■ TASK TO CARRY OUT ■
Scan the listing and copy each line where the word "sequence" is present.

■ RAW DATA ■
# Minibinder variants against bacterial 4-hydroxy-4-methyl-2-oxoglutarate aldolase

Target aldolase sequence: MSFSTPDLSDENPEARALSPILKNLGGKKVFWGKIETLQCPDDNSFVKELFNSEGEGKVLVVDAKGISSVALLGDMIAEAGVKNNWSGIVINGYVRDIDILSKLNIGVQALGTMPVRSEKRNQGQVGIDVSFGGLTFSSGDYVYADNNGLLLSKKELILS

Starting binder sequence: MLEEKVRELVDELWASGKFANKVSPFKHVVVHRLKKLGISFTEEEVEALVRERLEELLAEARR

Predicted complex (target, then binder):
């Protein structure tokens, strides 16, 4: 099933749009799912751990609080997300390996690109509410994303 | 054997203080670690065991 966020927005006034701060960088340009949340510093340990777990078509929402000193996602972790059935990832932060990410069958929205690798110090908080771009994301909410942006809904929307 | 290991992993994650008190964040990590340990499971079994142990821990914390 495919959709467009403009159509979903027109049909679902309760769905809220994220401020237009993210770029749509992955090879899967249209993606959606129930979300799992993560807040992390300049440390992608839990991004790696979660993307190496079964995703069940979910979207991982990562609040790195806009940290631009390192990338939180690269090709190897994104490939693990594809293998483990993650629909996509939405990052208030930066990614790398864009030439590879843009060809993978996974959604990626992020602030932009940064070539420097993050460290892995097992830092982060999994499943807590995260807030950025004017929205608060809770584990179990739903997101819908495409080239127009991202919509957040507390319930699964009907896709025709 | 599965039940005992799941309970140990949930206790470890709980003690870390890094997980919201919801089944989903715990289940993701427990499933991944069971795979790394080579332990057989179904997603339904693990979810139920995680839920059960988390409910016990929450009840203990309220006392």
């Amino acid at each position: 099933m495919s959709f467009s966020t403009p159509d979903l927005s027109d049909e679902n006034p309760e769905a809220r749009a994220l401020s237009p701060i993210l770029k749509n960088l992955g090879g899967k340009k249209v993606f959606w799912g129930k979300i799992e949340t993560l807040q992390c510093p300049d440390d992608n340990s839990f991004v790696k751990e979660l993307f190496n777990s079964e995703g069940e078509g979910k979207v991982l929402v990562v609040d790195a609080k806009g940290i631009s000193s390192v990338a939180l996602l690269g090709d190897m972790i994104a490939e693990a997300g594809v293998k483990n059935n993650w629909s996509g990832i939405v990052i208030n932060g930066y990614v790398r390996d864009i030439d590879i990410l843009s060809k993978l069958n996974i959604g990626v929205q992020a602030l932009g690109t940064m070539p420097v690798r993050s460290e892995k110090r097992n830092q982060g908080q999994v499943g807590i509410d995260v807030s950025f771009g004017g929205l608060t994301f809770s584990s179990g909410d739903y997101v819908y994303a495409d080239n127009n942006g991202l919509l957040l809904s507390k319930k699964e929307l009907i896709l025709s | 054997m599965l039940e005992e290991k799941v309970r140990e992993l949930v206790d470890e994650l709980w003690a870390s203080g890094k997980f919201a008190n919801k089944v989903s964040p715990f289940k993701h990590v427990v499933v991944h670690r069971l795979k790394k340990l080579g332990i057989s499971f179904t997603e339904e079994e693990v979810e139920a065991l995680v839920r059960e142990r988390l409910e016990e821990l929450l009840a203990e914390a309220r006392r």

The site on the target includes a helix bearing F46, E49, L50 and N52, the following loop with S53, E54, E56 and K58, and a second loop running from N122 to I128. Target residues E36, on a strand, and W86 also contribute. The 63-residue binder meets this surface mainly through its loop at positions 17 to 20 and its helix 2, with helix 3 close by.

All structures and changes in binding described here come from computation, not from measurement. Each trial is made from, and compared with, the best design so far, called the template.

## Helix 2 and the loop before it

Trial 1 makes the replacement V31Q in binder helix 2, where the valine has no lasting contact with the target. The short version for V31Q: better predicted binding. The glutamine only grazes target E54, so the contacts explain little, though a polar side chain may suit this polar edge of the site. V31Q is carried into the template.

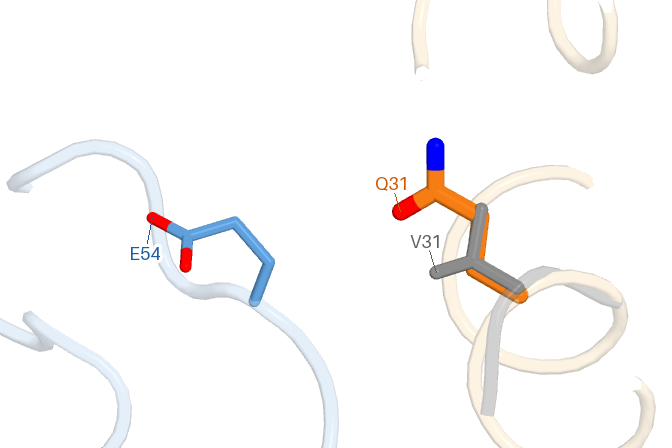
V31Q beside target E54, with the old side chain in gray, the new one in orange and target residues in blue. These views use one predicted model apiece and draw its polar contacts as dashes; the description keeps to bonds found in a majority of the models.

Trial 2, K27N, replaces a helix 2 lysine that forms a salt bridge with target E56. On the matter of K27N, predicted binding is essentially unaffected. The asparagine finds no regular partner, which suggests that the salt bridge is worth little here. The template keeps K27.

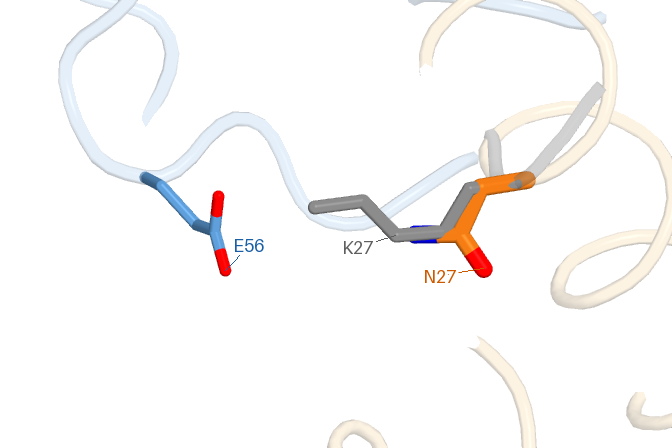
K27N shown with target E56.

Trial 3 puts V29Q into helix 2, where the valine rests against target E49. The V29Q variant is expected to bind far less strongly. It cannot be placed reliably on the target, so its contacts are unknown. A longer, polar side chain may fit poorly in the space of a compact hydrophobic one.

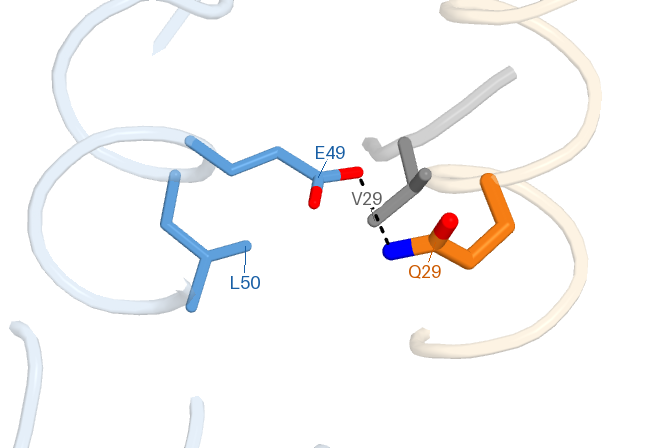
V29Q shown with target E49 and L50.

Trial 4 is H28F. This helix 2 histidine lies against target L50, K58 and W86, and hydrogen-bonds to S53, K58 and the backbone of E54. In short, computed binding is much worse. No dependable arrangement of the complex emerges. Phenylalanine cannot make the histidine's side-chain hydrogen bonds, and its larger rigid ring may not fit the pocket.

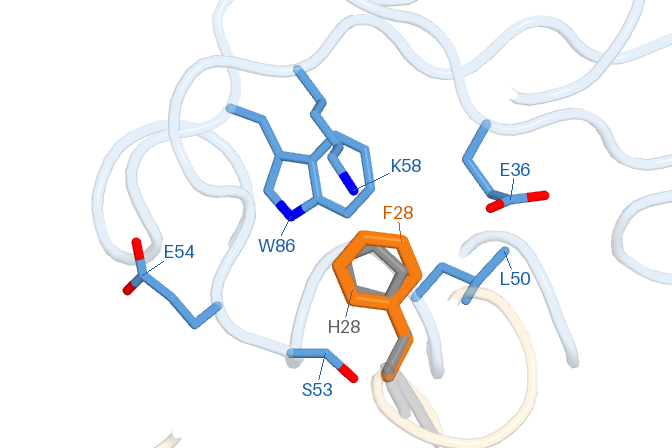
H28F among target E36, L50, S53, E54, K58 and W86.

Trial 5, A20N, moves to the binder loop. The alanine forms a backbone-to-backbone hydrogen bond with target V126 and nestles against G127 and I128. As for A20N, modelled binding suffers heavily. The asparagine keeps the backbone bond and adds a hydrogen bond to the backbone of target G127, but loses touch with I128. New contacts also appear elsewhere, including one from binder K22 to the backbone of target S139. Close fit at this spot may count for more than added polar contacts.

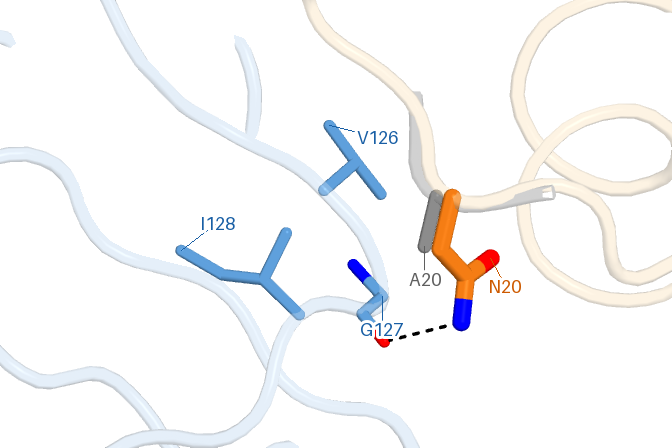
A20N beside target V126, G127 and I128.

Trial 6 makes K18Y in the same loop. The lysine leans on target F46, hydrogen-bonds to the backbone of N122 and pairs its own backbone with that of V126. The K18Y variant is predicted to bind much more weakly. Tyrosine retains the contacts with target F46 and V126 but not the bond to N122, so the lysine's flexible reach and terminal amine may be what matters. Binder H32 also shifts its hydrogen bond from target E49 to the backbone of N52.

■ ANSWER SPACE ■
Target aldolase sequence: MSFSTPDLSDENPEARALSPILKNLGGKKVFWGKIETLQCPDDNSFVKELFNSEGEGKVLVVDAKGISSVALLGDMIAEAGVKNNWSGIVINGYVRDIDILSKLNIGVQALGTMPVRSEKRNQGQVGIDVSFGGLTFSSGDYVYADNNGLLLSKKELILS
Starting binder sequence: MLEEKVRELVDELWASGKFANKVSPFKHVVVHRLKKLGISFTEEEVEALVRERLEELLAEARR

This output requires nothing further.